联想到刚才伊琳娜说的话中细节,猛然间好像明白了点什么的周正当即回道。
“等等,你是说,杜克要带人去劫那批北约货?”
“嗯,恭喜你答对了,理解的不错。”
“我刚就跟你说过,杜克和他手下这窝疯狗从来不看下手对象是谁,只看货值不值钱、有没有需要。这大兄弟时常挂在嘴边的名人名言是“反正我们早他妈死了,再死一次算事儿吗?”。”
“米凯尔是另一支雇佣兵队伍的头头,澳大利亚人,手底下有一百多号人。最近你跟安德罗冲着博纳特和未来科技一开干,很多人的安保需求直线上升,米凯尔的生意顺势越做越大,结果跟杜克的人起了点摩擦、闹了次小冲突。”
“米凯尔知道这伙人不好惹,就派人带了两箱票子过去登门道歉。结果杜克把送钱的人杀了、钱留下,然后把送钱人的脑袋割下来、把身子剁了塞进装钱的箱子里,原封不动给米凯尔送了回去。要米凯尔把他那一百来斤肉洗干净,等着他上门剁成这样。”
“米凯尔死不死我管不着,这土澳罪犯的后代就没给老子的生意孝敬过一分钱,私下里还骂我是莫斯科兽人。所以我不介意他早点去死,不过这不是重点,重点是杜克要干米凯尔但手里缺点武器弹药。”

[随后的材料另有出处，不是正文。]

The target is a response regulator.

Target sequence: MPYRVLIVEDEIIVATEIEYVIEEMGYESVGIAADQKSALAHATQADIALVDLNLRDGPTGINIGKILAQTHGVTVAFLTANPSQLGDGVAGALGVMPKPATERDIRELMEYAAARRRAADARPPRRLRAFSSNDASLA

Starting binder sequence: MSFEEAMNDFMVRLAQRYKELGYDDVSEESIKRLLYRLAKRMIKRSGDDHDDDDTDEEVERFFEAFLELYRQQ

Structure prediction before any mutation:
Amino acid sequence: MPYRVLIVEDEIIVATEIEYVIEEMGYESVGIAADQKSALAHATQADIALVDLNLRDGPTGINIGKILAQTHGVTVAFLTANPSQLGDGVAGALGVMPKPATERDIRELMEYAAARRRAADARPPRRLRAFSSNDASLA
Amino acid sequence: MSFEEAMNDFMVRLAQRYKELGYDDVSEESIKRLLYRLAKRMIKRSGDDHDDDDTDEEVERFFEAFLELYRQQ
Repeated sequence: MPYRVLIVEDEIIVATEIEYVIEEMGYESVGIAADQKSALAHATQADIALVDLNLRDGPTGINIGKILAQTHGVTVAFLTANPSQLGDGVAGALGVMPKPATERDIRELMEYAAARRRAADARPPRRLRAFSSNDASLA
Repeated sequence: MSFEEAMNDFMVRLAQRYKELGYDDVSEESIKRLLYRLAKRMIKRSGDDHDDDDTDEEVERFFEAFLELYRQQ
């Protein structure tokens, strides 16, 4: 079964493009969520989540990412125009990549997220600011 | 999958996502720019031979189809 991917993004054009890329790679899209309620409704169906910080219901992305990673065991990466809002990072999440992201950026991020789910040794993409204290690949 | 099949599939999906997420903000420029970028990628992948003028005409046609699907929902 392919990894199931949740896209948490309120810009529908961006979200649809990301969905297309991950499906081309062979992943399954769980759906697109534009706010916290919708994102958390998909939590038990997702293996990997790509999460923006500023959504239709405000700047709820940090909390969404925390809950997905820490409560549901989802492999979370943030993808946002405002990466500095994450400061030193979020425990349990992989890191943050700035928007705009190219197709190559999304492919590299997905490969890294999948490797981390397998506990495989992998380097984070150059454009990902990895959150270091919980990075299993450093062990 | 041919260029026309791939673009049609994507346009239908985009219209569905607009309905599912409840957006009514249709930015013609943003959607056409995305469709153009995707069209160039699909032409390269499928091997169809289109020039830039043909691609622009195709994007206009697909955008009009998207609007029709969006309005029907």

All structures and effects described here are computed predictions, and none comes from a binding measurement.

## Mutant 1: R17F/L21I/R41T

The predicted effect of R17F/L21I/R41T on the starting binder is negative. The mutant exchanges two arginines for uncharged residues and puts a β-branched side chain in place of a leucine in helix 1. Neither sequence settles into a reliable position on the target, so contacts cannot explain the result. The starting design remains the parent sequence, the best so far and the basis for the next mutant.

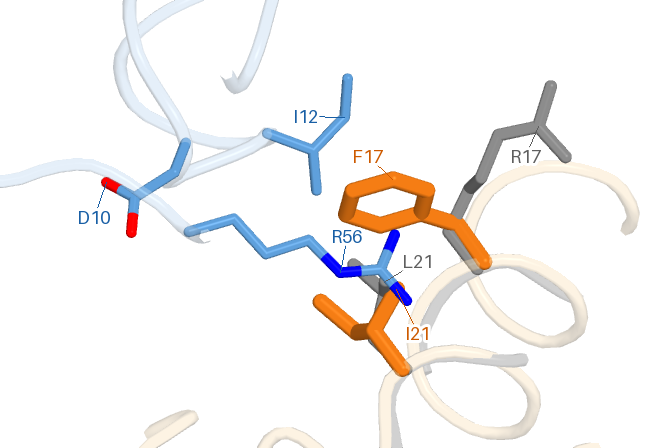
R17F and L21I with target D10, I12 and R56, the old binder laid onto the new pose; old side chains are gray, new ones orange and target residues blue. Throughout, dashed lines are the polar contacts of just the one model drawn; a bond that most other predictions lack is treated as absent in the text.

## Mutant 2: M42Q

“这帮疯狗跟流寇没什么两样,没有稳定补给、走哪儿算哪儿,但嘴又挑剔的很,一般的武器装备他们还看不上,只要高端北约货。平时不大好补充、市面上不容易买着,这次正巧来了批北约货给他们做战前补给,杜克早就惦记上这事儿了。”
很显然,老牙说这么多绝对不可能是跟周正讲故事、说废话,能把这么一件事说到如此详细的地步那就足以说明问题。